Ketua Badan Pengurus SETARA Institute, Ismail Hasani mengatakan langkah Baleg tersebut sebagai bentuk vetokrasi sebagian elit politik yang nafsu menguasai seluruh ruang-ruang politik kontestasi Pilkada 2024. Vetokrasi dalam konteks revisi UU Pilkada menurut Ismail  berbentuk kesepakatan elit memveto aspirasi publik dan kepemimpinan interpretasi konstitusi sebagaimana dalam Putusan MK No.60/PUU-XXII/2024 yang berupaya menyelamatkan demokrasi dari hegemoni dan tirani mayoritas.

“Bukan hanya membangkangi putusan MK, revisi 7 jam atas UU Pilkada mengandung cacat materiil dan formil, karena rumusan syarat pencalonan ditafsir sesuai selera para vetokrat untuk kepentingan menguasai semua jalur dan saluran kandidasi Pilkada,” ujarnya melalui keterangan tertulis, Kamis (22/8/2024).

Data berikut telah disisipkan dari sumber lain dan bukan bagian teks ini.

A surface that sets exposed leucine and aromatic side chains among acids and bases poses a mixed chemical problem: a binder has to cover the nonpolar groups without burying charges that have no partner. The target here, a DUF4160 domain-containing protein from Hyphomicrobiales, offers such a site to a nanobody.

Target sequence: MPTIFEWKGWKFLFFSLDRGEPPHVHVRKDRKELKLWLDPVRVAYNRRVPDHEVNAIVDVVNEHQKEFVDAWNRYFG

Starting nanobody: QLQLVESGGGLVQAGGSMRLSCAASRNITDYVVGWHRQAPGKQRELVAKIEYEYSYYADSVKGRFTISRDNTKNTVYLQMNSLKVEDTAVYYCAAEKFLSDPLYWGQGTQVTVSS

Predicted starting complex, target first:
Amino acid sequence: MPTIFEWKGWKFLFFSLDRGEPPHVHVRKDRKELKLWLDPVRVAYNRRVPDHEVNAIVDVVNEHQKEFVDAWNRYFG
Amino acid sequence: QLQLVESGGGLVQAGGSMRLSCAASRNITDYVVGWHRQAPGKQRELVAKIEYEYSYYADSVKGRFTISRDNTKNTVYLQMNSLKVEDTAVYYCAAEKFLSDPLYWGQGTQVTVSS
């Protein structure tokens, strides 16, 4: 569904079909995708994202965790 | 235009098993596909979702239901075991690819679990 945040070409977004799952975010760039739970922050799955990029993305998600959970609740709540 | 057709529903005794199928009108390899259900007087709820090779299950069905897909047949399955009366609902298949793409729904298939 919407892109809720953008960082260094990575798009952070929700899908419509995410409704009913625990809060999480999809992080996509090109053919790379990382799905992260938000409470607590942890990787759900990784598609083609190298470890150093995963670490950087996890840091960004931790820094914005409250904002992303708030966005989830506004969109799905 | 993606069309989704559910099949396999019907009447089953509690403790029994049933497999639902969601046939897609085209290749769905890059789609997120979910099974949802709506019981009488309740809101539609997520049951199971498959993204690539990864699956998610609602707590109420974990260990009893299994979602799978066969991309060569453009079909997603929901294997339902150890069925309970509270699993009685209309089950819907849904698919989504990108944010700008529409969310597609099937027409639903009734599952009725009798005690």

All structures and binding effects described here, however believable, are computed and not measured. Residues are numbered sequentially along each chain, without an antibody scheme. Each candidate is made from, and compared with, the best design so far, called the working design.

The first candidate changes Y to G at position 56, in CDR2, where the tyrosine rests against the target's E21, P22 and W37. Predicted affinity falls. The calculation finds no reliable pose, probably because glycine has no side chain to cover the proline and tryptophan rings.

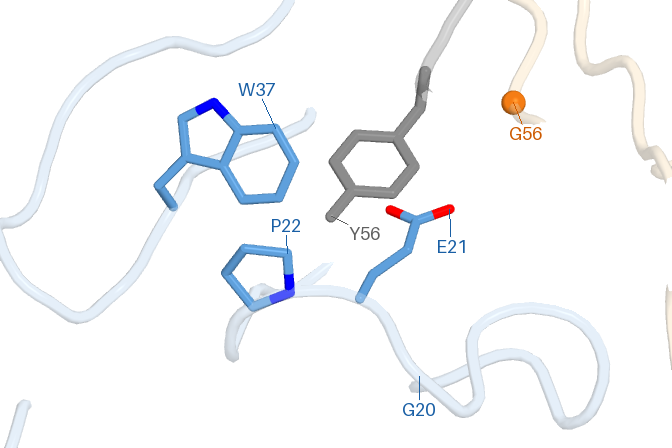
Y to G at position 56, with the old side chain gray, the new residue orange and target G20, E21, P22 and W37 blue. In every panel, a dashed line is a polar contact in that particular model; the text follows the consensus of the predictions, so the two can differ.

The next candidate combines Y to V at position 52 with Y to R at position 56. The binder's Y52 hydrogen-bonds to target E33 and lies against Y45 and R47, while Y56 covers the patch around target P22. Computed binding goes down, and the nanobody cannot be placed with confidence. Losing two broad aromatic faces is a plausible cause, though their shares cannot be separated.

Menurutnya, penetapan syarat bervariasi yang telah ditetapkan MK malah ditafsir oleh DPR sebagai tidak berlaku bagi partai yang memperoleh kursi di DPRD.  Siasat tafsir dilakukan terhadap konstitusional genapnya usia 30 tahun bagi seorang calon gubernur/wakil gubernur, yang dihitung sejak pencalonan.

Baca juga:

Putusan MK seharusnya berlaku apa adanya ketika sudah inkrah, final dan mengikat serta self executing. Baginya kedudukan berlakunya putusan MK selayaknya berlakunya UU. Bentuk pembangkangan DPR terhadap putusan MK merupakan pelanggaran hukum. Tak saja menabrak tatanan konstitusional, tapi pula merobohkan prinsip checks and balances.

“Peragaan kehidupan demokrasi yang semakin rapuh, revisi kilat UU Pilkada untuk kepentingan elit dan pembangkangan putusan MK telah menjadi bukti tidak adanya kepemimpinan dalam interpretasi konstitusi (constitutional leadership) meski Indonesia memiliki Mahkamah Konstitusi,” katanya.

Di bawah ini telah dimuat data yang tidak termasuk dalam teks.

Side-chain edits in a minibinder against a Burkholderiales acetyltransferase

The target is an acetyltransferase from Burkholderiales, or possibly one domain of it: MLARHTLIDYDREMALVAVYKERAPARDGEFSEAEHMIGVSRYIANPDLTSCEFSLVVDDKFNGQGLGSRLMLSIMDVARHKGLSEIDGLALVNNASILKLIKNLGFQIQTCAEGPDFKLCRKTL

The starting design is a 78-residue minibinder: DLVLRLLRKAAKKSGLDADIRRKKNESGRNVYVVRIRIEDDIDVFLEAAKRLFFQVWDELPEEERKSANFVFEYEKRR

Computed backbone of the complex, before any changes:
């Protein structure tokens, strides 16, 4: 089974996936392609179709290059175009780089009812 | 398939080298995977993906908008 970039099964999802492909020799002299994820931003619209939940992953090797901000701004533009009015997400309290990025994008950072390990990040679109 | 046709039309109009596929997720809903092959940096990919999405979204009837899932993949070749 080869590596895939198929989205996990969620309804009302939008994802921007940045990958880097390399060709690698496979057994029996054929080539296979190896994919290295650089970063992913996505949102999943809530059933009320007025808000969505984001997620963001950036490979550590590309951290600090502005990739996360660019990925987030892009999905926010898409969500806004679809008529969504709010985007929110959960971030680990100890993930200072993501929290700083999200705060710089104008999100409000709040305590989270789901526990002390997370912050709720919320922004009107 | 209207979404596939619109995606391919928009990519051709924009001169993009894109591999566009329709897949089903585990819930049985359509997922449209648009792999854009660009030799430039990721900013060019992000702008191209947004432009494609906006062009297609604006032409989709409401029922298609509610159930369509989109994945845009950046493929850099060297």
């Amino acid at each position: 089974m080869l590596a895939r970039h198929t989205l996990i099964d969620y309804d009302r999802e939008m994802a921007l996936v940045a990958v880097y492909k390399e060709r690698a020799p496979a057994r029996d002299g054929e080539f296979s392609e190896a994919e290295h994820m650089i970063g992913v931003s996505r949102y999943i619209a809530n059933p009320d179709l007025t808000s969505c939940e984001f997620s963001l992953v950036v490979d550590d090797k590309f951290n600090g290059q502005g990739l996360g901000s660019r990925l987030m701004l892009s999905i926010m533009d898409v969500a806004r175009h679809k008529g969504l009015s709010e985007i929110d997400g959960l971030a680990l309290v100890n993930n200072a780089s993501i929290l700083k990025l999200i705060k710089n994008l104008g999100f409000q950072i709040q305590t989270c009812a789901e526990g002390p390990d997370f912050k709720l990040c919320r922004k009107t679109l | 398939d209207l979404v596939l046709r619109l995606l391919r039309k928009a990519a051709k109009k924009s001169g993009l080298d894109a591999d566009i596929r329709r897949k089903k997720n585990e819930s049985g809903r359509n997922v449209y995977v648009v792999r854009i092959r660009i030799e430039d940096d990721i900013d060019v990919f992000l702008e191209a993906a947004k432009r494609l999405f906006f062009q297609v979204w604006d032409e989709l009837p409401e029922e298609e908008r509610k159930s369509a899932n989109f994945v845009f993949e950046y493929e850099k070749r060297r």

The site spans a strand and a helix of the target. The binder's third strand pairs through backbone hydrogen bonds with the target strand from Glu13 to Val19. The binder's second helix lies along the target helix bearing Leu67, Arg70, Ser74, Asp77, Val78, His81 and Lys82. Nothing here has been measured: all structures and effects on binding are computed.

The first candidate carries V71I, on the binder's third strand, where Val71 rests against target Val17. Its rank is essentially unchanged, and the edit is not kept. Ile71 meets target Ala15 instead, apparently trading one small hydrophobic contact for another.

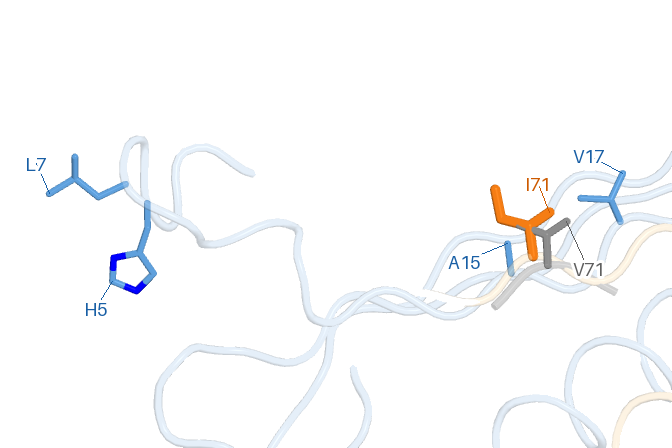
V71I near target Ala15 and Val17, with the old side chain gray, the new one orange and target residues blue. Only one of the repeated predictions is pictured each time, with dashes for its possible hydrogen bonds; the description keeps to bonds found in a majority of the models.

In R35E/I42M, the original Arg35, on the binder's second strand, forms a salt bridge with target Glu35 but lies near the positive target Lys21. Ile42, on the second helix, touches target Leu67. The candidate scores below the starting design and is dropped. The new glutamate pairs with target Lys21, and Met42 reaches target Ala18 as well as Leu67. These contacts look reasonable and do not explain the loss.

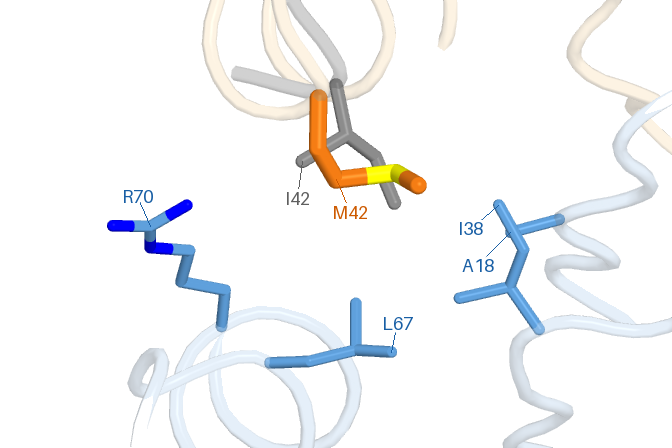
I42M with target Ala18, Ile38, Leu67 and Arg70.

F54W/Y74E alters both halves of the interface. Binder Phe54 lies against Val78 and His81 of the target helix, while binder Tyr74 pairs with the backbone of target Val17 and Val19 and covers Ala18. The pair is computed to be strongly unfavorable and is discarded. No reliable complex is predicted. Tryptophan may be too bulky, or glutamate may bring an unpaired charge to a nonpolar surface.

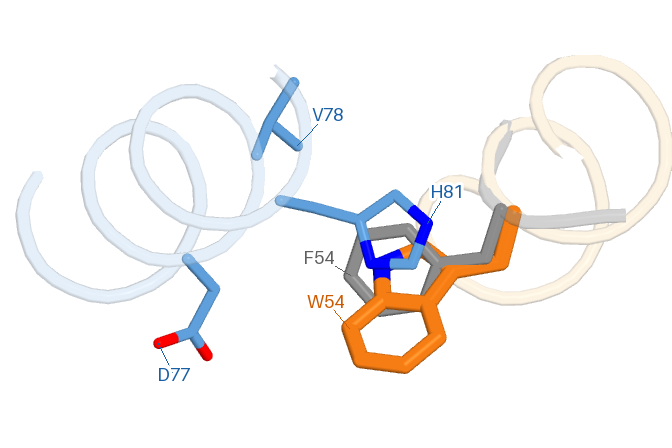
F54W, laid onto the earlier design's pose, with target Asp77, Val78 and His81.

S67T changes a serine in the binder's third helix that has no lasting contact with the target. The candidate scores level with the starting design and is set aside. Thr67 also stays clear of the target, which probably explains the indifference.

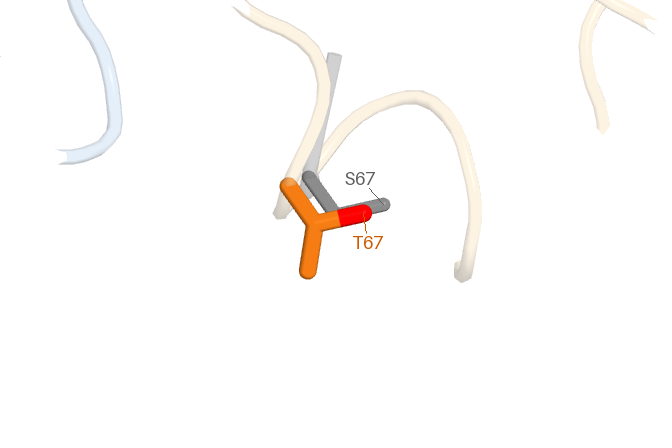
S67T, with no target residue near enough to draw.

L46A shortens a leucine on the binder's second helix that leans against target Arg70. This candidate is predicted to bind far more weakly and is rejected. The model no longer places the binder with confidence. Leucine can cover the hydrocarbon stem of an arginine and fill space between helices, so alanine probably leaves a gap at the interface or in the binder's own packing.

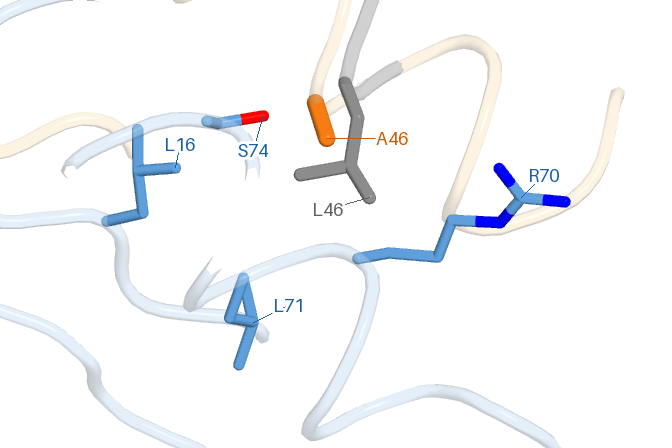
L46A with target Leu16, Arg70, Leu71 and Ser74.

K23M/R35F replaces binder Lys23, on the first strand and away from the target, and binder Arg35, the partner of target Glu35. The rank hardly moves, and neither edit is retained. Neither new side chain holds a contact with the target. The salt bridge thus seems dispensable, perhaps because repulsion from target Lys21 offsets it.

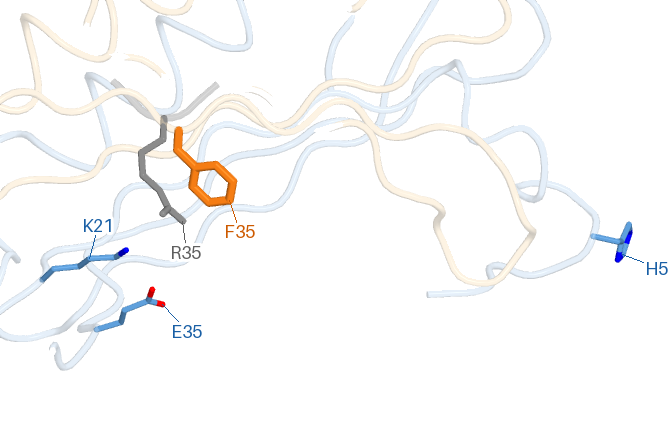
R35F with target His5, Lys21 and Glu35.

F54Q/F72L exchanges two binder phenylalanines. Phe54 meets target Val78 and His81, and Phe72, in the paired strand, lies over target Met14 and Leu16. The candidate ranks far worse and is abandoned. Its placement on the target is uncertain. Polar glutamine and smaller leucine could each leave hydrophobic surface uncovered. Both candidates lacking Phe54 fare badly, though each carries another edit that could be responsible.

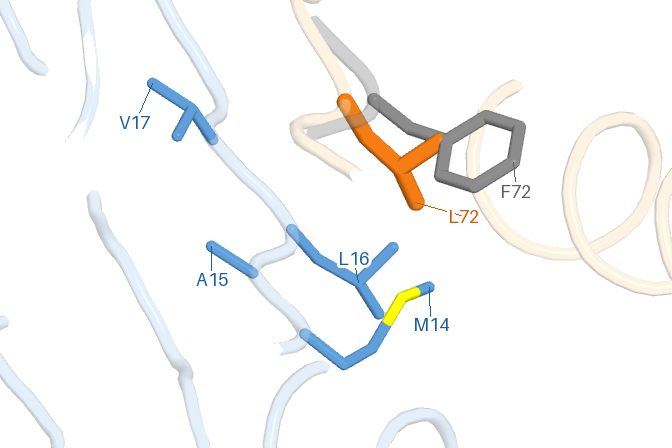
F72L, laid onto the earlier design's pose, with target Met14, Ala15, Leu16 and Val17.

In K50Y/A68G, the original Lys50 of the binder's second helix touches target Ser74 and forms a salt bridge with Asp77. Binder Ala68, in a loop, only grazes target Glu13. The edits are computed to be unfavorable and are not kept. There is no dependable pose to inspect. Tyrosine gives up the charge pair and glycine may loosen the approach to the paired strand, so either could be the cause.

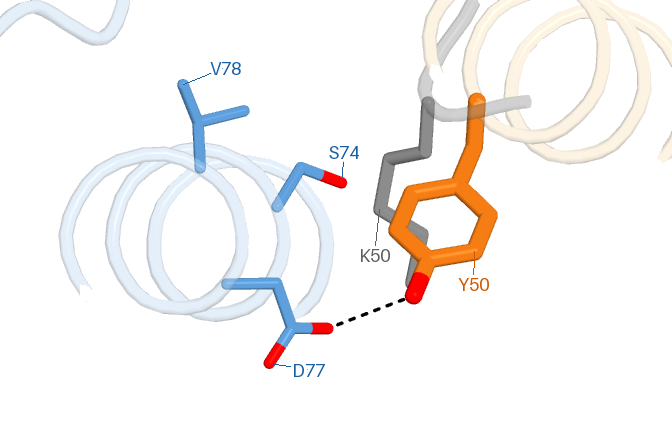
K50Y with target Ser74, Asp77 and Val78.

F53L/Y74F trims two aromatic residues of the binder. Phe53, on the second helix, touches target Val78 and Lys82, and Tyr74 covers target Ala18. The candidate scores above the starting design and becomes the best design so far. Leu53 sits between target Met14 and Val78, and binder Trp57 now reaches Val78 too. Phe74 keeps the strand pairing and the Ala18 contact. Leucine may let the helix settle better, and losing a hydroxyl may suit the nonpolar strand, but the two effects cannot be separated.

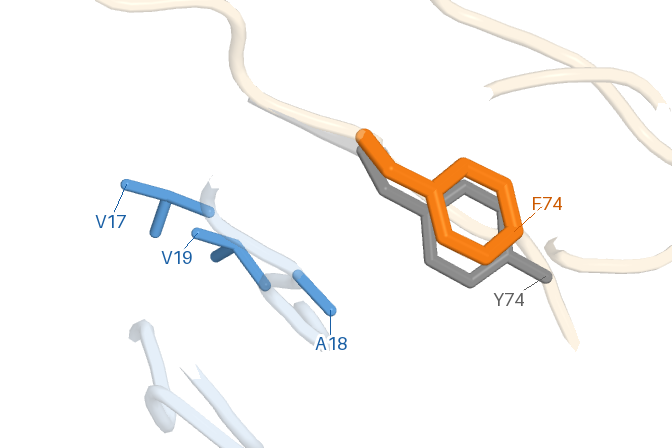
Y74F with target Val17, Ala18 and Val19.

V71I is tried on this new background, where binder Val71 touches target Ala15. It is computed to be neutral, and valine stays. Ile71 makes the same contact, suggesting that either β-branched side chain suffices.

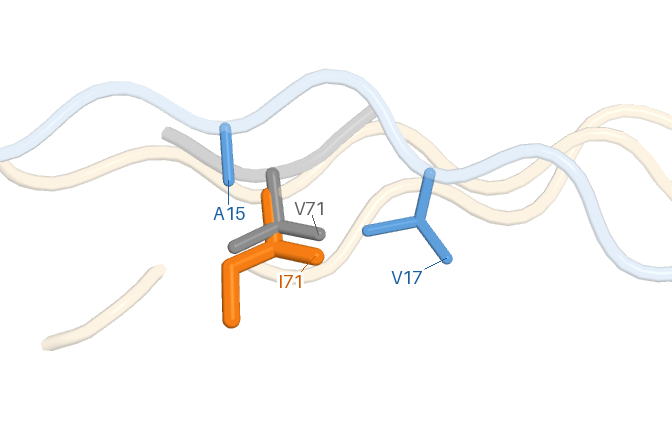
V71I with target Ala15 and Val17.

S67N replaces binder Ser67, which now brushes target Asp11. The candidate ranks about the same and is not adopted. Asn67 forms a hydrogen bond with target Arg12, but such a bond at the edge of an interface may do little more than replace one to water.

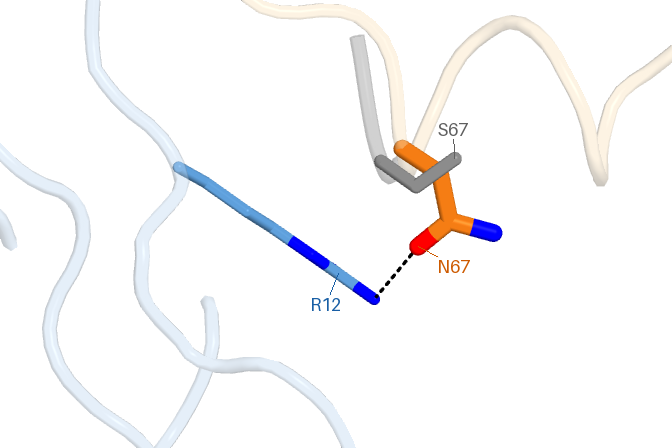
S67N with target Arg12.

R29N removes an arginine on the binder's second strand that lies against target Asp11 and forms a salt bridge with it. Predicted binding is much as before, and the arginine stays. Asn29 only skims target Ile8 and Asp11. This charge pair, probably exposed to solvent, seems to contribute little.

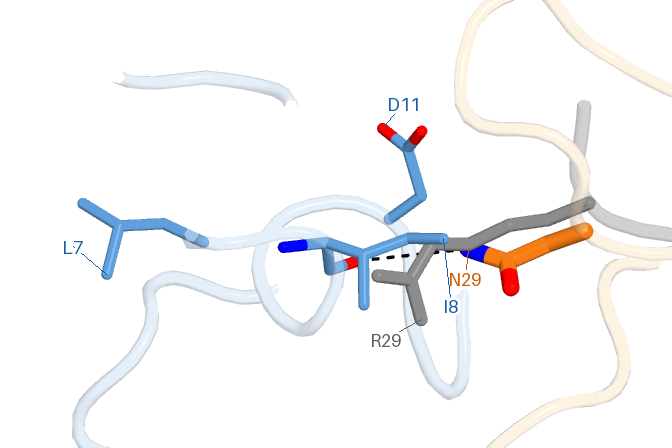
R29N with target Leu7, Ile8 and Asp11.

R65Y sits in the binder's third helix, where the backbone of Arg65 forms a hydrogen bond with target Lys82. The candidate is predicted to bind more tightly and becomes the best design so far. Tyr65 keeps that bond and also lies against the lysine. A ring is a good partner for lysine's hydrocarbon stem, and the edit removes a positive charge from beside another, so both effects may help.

Dosen Hukum Tata Negara Universitas Islam Negeri Syarif Hidayatullah Jakarta itu lebih lanjut berpandangan, ketiadaan badan lain yang paling berwenang dalam menafsir konstitusi kecuali MK yang memegang judicial supremacy dalam menegakkan supremasi konstitusi. Menurutnya, konstitusi dan MK tak lagi memegang supremasi judisial dalam menafsir konstitusi.

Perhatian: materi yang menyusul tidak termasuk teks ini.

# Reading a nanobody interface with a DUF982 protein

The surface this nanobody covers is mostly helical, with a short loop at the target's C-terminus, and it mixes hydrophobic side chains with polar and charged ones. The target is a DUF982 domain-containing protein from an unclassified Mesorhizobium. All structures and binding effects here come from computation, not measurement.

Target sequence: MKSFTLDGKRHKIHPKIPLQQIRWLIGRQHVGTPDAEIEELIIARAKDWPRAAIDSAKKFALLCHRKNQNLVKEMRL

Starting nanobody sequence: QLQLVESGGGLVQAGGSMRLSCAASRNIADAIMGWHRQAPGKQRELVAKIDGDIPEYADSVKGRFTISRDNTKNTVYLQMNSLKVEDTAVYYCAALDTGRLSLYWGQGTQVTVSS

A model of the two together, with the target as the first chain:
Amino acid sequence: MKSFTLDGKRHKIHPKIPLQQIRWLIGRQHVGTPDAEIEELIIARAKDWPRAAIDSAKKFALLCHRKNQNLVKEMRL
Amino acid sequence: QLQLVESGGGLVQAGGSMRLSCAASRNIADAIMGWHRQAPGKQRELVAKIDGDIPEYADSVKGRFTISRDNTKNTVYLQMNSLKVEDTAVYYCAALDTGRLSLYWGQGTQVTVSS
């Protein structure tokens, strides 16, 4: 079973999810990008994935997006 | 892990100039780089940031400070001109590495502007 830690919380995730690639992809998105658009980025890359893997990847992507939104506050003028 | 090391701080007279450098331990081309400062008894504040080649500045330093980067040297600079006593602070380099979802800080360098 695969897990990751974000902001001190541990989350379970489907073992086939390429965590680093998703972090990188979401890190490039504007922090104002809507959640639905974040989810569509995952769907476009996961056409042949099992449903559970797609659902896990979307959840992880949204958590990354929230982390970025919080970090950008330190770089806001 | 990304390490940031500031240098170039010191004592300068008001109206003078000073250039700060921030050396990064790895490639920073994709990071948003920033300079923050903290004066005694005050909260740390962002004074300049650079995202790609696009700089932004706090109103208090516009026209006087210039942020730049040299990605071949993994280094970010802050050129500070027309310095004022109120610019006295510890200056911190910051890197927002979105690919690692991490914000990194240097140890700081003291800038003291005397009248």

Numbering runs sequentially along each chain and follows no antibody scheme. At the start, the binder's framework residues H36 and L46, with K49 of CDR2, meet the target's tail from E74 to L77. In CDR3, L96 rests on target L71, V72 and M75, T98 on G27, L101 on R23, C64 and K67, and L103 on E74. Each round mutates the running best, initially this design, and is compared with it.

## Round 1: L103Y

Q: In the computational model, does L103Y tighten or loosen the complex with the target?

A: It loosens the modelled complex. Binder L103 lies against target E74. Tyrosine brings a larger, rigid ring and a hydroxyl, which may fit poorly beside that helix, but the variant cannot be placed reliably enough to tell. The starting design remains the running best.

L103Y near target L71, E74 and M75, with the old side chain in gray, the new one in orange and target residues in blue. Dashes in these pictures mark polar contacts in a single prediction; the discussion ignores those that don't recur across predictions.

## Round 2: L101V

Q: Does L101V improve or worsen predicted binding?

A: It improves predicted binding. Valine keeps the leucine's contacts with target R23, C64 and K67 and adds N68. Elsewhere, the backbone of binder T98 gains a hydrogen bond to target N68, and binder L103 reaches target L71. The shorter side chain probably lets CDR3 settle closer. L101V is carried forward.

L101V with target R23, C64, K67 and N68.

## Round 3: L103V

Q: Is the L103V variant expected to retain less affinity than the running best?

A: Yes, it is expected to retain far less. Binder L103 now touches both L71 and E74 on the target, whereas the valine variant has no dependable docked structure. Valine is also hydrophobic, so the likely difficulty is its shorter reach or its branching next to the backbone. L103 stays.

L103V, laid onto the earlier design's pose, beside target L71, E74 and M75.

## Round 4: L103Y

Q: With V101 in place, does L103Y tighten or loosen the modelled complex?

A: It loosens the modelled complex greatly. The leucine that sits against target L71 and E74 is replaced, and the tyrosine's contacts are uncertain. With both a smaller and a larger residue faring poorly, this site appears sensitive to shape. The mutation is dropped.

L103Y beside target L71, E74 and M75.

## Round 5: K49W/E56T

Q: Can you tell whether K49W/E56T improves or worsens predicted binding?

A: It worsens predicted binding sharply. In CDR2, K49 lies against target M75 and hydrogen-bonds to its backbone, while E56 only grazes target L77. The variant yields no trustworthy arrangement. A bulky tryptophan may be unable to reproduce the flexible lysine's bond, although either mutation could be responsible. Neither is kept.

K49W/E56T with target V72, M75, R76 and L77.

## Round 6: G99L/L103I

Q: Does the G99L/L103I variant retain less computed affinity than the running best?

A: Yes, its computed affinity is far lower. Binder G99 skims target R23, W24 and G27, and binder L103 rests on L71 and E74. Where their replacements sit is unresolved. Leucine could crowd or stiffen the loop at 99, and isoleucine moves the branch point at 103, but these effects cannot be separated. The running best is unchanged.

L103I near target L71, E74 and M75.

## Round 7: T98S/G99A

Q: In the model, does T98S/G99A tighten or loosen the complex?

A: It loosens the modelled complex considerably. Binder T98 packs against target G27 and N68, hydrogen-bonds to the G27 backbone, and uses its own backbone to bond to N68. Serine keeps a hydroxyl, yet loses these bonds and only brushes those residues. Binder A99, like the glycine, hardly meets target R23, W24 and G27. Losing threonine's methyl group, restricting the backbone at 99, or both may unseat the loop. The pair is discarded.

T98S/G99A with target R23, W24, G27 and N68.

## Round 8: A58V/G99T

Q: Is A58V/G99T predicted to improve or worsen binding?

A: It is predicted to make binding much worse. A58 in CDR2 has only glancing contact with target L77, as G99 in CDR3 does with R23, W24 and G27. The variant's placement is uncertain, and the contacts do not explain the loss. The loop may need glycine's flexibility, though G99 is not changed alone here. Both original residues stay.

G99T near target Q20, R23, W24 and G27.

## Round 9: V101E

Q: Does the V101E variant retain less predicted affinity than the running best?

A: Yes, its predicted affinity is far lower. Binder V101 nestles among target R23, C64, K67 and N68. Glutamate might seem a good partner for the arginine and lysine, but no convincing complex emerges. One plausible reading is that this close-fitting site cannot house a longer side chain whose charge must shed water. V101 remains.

Nah ujungnya, kehendak para vetokrat telah memenangkan kehendak segelintir elit yang tidak berpusat pada kepentingan rakyat. Tanpa kepemimpinan konstitusi, sistem ketatanegaraan Indonesia akan semakin rapuh dan semakin menjauh dari mandat respublika, karena rakyat dan aspirasi rakyat bukan lagi menjadi sentrum perumusan legislasi dan kebijakan publik.

Terpisah, Wakil Ketua Baleg, Achmad Baidowi menepis tudingan bahwa materi muatan RUU Pilkada upaya untuk menjegal partai politik tertentu pada kontestasi Pilkada 2024. Dia menegaskan, menegaskan RUU Pilkada berlaku umum untuk seluruh rakyat Indonesia. Bahkan dia menepis tudingan RUU Pilkada digulirkan untuk memuluskan calon tertentu agar dapat ikut berkompetisi pada Pilkada 2024.

“Tidak ada secara spesifik untuk meluluskan calon-calon tertentu karena kita asasnya adalah asas kedaruratan waktu. Tanggal 27 (Agustus) sudah masuk pendaftaran. Supaya tidak terjadi kebimbangan hukum maka kemudian diambil langkah politik hukum menjadi rujukan terhadap pelaksanaan pilkada yang akan datang,” katanya.

Sementara Menteri Hukum dan Hak Asasi Manusia (Menkumham), Supratman Andi Agtas menepis pula tudingan DPR dan pemerintah melakukan pembangkangan konstitusi karena dianggap menganulir putusan MK melalui RUU Pilkada. Menurutnya DPR dan pemerintah dalam membahas RUU Pilkada atas dasar hukum kewenangan pembentuk undang-undang.

“Saya rasa semua punya dasar, siapa bilang DPR melakukan pembangkangan?. Tugas konstitusional yang diberikan oleh UUD kan membentuk undang-undang itu lembaga pembentuk undang-undang, positive legislation, itu ada di parlemen,” ujarnya.